FormerlyHemlock
Hero
Insulting other members
I call shenanighans. You defined the hooks as things that happened near the PCs:Because you’re wrong.
I play games of all kinds, and there really isn’t anything more plausible about the more trad type games than the more narrative focused games.
You’re still operating under this idea that everything that happens to the PCs is coincidence. Not that they’re actively trying to make things happen, but that seemingly random things happen, but then turn out to be connected to them in some way.
"Hooks spring up all about... (A) this NPC has a favor to request, (B) and that NPC has lore about a nearby site, and (C) another wants his brother rescued from the Brotherhood of the Ebon Hand."
You cannot now claim that these are things the PCs made happen unless for example the PCs are the ones who kidnapped the brother and gave him to the Brotherhood.
YOU are the one who picked these examples. You're the one who made the assumptions that led to A, B, and C being NPC-driven hooks.
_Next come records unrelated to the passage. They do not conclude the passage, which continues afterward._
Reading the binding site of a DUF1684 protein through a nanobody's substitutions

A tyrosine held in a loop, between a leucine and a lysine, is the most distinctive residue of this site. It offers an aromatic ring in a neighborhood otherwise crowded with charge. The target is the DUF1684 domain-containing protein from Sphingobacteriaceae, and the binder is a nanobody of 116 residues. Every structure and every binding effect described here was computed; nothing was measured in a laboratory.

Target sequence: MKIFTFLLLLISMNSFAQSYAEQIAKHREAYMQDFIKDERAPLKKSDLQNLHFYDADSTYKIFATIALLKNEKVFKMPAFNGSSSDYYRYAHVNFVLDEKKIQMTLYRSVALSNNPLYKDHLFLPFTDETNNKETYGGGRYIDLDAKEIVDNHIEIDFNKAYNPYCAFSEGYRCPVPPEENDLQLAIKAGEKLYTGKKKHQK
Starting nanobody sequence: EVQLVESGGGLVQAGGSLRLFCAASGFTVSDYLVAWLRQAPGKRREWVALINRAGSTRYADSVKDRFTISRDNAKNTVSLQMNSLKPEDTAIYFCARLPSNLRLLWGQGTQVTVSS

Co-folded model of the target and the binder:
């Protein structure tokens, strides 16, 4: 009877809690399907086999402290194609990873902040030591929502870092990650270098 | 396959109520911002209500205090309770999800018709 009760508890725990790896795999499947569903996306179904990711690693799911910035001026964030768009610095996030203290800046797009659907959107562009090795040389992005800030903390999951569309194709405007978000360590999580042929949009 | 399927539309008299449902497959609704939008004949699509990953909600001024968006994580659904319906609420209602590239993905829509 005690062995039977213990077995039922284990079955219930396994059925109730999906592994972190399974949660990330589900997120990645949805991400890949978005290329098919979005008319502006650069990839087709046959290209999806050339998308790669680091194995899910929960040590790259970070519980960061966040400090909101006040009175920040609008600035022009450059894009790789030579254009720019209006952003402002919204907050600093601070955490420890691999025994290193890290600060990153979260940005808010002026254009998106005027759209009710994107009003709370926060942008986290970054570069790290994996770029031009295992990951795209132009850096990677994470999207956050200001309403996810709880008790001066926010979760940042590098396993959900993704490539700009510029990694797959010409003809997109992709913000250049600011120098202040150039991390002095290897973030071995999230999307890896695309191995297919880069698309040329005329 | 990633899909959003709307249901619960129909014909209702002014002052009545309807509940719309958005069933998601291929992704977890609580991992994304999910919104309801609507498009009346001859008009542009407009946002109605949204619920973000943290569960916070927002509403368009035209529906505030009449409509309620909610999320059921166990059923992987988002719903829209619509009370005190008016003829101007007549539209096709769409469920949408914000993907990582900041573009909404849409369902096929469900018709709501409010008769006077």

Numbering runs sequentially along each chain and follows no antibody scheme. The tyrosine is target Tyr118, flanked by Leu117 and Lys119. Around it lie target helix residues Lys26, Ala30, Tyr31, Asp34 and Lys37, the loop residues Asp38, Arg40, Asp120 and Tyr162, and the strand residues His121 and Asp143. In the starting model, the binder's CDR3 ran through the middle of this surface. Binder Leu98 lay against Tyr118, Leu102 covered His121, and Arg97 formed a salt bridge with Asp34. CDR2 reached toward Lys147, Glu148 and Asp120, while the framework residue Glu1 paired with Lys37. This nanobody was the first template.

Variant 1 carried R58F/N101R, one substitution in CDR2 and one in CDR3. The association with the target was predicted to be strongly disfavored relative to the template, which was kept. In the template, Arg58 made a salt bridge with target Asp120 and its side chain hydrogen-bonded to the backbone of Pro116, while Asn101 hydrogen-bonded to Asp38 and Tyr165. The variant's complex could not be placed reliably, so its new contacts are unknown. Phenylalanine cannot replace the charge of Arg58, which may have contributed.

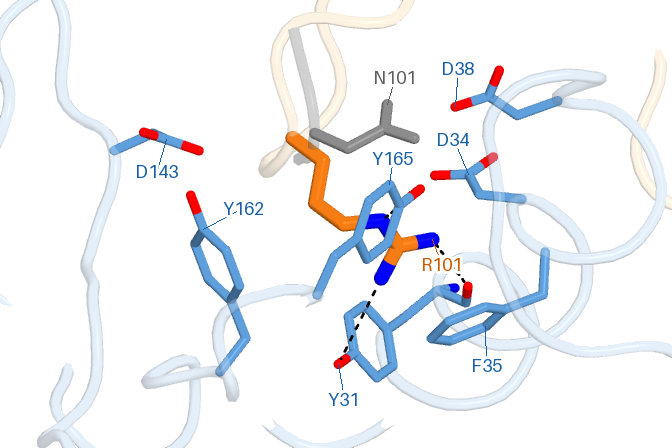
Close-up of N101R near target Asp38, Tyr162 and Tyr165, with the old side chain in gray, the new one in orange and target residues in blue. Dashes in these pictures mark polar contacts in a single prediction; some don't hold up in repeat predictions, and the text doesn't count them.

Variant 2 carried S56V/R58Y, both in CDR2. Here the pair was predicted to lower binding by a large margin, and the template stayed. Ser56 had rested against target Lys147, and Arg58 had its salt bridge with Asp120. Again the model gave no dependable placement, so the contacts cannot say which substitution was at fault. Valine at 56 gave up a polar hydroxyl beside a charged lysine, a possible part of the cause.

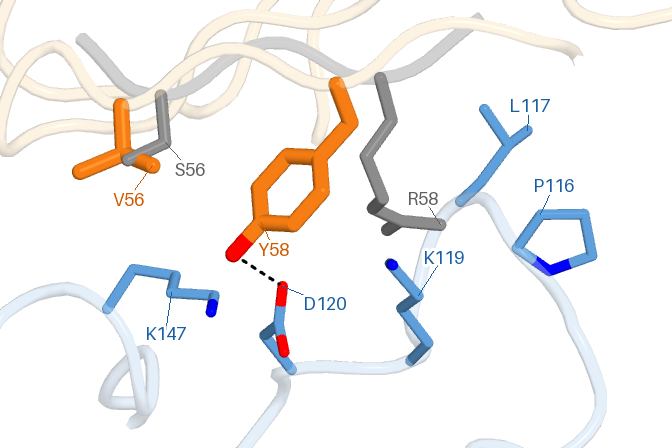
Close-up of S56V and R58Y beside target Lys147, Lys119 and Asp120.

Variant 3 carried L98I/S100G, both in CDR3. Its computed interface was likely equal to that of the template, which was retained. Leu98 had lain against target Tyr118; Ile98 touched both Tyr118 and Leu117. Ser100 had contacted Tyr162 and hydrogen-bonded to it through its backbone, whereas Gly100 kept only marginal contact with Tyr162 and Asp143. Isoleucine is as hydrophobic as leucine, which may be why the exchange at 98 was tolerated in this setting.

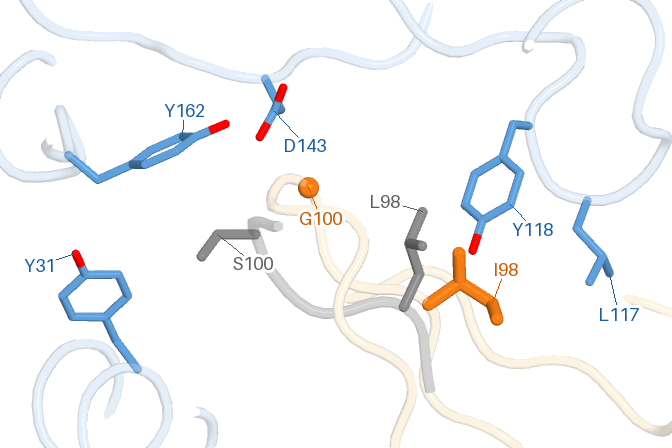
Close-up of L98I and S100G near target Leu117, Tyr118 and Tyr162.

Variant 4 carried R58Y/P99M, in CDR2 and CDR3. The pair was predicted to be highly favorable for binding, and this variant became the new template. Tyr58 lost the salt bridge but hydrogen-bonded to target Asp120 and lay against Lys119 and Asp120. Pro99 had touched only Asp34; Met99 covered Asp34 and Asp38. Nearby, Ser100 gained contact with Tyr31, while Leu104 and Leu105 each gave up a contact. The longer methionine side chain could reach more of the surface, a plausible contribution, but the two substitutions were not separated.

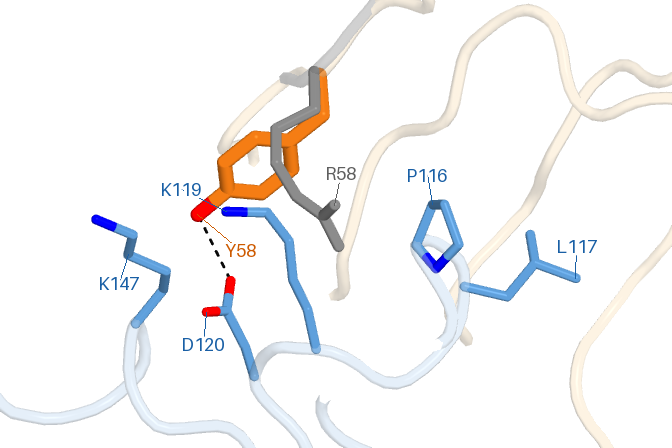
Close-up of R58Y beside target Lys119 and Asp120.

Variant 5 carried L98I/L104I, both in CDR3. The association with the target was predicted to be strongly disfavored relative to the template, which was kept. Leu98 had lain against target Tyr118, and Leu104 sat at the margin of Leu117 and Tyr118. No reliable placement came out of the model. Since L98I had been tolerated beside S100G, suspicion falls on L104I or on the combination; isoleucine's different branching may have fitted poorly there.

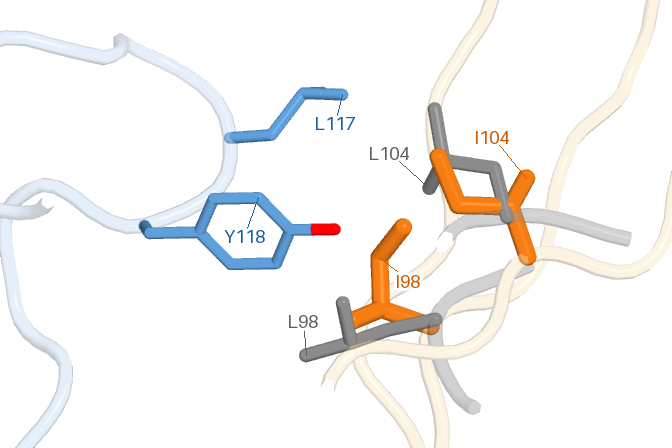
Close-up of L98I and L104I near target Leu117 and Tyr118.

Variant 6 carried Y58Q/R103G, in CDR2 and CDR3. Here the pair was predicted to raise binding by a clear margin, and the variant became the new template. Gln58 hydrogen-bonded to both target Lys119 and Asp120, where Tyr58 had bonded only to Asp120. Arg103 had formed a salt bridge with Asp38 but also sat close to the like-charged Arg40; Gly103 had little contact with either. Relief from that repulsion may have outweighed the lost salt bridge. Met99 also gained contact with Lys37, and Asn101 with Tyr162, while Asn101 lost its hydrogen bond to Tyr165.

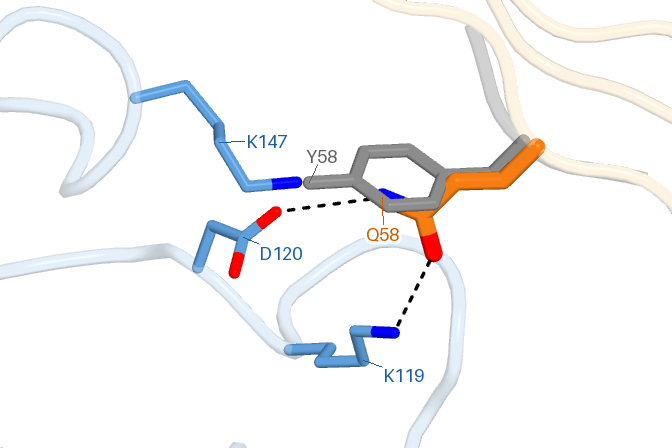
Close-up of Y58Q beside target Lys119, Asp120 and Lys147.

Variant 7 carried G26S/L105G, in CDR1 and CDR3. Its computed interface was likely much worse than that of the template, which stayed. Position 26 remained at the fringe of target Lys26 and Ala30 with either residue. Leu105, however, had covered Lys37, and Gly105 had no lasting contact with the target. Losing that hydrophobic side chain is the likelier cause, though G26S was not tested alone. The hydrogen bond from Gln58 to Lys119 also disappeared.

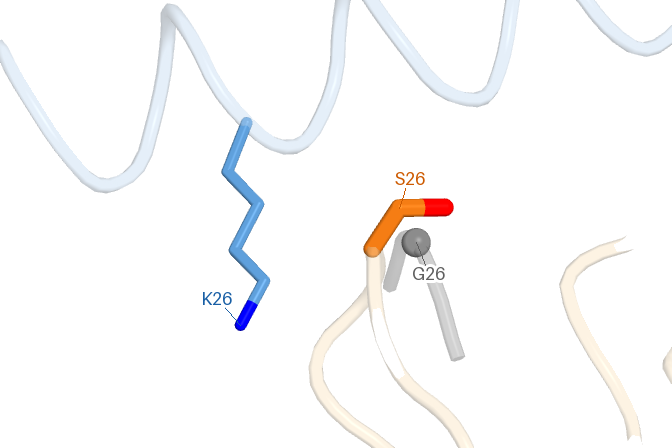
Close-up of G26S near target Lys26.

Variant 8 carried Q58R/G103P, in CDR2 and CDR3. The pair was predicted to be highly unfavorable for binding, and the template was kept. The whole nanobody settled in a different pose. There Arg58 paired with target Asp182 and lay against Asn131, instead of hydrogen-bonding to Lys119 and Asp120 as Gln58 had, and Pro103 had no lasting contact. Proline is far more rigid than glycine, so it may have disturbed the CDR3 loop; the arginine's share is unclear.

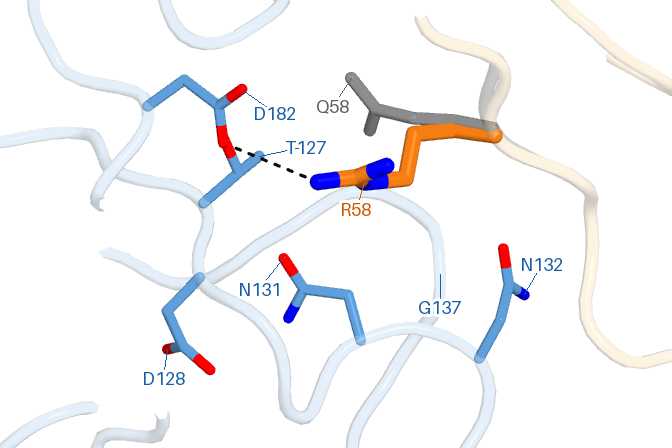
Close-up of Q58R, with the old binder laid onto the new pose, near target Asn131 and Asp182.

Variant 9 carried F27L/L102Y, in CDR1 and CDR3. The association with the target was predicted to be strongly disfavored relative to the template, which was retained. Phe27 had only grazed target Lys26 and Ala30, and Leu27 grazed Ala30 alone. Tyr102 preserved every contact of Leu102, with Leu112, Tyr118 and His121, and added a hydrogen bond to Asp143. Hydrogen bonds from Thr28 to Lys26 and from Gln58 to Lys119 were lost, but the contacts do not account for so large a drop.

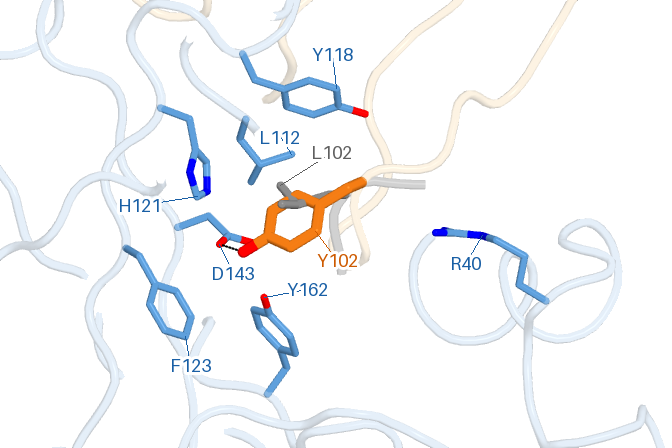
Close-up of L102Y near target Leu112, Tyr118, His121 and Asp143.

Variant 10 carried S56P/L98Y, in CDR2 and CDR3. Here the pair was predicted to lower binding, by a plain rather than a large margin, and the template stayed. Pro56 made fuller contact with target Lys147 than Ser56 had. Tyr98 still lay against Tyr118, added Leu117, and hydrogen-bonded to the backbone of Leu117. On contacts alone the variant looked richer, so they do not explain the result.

If you'll recall, I was the one who mentioned earlier that you can have PC-driven scenarios like the PCs trying to run a con game on a wealthy businessman or seduce an emperor, and you just kept saying that was the same as NPC-driven narrative contrivance in your eyes. You're wrong.
And at the same time you accept the kind of “weirdness magnet” trope that would define D&D type play of the traditional sort… wandering adventurers with no connections to anything other than the quest for gold and xp… which is a contrivance so utter and complete that I cannot understand how you can express concern about contrivances.
This is exactly the emotional defensiveness I was talking about. You're incapable apparently of just having a normal conversation: "Doesn't a world that's been set up so that danger and chaos is logical everywhere require some degree of contrivance to create?" "Sure, but it's self-sustaining once created, and I've already said that I'm more simulationist at gametime than I am as a worldbuilder. Having a contrived setting doesn't bother me the way unexplained coincidences during play would."
Other people don't universally have the same hangups you do about needing to be seen as running a virtuously "realistic" game. Some of us are just pragmatically interested in realism, where appropriate, for what it does to gameplay (makes it easier to get in character) and willing suspension of disbelief.